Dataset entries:
- - - - -
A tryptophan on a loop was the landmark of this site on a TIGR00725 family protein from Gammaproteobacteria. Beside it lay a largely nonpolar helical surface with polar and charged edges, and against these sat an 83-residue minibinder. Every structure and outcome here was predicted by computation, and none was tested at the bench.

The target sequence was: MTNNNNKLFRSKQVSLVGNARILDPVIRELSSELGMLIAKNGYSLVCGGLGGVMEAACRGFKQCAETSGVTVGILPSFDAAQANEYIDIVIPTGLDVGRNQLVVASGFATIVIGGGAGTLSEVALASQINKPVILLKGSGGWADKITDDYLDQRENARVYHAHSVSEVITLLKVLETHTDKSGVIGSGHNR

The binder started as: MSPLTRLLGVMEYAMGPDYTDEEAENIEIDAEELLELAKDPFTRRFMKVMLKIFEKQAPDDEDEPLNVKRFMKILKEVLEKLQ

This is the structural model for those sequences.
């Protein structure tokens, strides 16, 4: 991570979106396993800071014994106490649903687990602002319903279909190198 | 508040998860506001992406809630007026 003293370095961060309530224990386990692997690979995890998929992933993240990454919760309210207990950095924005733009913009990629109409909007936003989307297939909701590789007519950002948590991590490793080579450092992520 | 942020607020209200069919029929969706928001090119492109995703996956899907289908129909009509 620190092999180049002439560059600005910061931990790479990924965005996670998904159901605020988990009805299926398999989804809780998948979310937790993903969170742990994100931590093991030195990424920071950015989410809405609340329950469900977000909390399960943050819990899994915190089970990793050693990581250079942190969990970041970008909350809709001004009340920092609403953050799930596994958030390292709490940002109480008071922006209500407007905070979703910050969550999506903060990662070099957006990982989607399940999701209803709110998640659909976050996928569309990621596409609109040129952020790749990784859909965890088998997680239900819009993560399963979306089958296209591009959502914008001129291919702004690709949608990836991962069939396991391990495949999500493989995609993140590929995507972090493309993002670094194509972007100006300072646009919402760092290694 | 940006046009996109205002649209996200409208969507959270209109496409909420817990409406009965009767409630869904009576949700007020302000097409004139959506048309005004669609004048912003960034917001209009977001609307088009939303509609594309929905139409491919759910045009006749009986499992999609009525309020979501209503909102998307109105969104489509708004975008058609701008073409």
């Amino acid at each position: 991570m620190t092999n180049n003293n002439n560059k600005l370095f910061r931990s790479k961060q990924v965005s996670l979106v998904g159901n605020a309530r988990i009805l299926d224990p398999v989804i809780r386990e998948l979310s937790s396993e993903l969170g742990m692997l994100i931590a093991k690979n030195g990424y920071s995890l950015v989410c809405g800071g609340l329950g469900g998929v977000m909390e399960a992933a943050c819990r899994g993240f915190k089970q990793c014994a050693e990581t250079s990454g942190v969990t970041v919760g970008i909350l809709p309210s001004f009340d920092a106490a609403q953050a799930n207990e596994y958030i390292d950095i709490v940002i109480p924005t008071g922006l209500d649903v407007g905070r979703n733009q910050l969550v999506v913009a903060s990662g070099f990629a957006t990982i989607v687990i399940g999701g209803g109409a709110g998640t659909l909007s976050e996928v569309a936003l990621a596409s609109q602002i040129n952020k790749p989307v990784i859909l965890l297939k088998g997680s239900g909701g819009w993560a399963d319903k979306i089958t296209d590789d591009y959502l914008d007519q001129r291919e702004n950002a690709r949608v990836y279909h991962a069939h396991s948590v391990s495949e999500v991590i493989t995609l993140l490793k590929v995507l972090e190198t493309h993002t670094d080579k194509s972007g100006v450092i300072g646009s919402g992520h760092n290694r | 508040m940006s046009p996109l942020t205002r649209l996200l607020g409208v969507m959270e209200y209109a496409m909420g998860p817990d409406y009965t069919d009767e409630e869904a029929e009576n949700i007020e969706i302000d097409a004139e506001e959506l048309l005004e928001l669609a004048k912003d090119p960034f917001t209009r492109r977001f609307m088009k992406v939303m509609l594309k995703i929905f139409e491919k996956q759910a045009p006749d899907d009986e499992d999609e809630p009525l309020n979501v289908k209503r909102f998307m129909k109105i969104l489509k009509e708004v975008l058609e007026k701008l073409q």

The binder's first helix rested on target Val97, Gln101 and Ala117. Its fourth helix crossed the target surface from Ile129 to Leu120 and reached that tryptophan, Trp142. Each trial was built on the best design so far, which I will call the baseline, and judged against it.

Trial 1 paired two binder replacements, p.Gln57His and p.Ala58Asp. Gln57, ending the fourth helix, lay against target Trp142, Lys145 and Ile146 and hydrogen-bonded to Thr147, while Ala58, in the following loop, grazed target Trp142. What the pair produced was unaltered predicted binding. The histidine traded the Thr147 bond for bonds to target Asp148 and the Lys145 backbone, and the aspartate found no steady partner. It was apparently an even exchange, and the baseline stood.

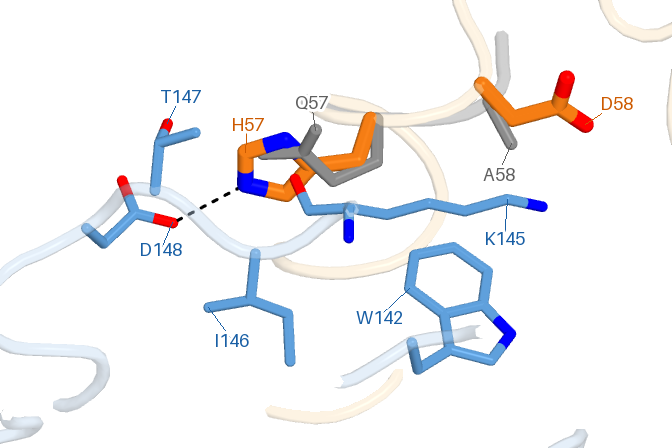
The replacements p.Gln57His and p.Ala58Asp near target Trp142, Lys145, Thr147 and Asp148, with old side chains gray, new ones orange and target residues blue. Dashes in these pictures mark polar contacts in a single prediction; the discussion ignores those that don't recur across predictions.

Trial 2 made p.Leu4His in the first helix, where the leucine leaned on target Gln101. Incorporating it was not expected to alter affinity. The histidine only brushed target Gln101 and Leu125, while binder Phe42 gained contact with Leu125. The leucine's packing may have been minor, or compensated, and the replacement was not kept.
- - - - -
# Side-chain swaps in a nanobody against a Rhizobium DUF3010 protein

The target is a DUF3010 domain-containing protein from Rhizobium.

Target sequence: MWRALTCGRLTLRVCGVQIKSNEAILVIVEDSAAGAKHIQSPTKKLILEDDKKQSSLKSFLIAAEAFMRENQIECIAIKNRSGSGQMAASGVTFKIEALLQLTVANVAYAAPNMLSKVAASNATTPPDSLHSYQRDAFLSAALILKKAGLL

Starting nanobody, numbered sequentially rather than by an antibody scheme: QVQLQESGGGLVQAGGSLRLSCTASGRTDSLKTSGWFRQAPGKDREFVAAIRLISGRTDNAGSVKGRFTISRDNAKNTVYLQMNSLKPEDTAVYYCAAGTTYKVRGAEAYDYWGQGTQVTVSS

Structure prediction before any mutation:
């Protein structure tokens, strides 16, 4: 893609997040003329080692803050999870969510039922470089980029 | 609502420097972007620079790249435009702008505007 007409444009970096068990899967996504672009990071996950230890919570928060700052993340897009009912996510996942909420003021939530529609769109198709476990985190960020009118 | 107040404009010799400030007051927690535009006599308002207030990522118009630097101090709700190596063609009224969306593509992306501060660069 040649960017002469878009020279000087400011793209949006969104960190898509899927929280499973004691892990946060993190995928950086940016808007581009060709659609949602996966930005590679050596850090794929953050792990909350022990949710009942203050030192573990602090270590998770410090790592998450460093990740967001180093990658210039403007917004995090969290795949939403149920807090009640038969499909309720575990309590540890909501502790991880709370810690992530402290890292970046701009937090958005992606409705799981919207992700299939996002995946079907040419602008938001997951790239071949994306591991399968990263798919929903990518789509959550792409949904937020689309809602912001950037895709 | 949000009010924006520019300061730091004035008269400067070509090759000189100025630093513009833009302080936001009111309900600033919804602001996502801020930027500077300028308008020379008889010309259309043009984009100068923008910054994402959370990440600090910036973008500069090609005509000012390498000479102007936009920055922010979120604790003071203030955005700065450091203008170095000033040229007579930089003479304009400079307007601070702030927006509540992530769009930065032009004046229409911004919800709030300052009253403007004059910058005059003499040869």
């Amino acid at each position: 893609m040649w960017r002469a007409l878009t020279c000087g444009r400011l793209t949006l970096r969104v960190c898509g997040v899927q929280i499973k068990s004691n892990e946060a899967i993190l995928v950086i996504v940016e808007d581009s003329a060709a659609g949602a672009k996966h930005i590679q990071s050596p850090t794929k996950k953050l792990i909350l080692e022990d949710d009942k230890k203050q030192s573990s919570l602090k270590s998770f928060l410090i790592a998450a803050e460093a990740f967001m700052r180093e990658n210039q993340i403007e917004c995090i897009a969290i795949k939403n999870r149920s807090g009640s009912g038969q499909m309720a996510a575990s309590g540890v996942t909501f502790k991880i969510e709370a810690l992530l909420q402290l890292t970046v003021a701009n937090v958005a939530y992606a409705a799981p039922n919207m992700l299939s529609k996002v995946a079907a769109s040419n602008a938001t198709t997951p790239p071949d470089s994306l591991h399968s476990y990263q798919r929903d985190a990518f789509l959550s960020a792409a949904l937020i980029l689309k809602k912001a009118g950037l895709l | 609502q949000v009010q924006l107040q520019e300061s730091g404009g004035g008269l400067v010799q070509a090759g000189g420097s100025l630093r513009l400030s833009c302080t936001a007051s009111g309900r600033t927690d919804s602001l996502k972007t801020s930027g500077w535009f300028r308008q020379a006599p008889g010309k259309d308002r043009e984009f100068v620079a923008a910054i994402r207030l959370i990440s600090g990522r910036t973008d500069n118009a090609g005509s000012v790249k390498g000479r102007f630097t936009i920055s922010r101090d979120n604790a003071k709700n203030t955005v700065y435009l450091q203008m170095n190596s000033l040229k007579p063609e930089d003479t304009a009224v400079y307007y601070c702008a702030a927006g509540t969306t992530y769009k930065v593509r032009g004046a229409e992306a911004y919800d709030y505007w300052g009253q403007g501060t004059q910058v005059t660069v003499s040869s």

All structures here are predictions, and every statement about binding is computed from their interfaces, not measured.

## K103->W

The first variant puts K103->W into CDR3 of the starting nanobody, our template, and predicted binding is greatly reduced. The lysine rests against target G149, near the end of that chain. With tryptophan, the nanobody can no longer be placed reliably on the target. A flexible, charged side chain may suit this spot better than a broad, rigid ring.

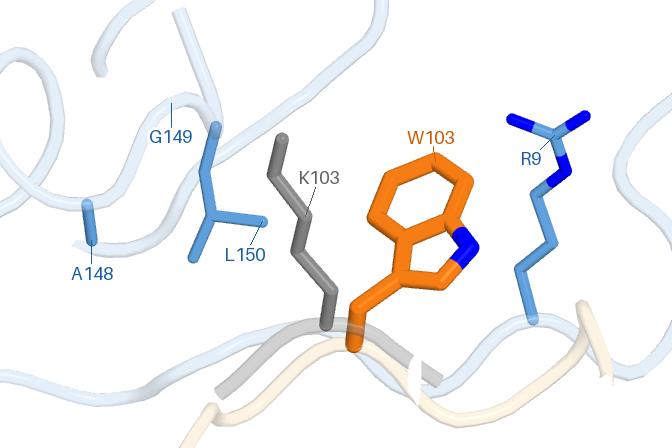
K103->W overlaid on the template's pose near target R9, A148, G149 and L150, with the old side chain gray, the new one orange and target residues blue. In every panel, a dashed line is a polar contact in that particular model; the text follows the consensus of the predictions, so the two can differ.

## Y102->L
- - - - -
What you need to do:
Tally up the lines in the records containing the word "Rhizobium", then give the count and nothing else.

Solution for this task:
2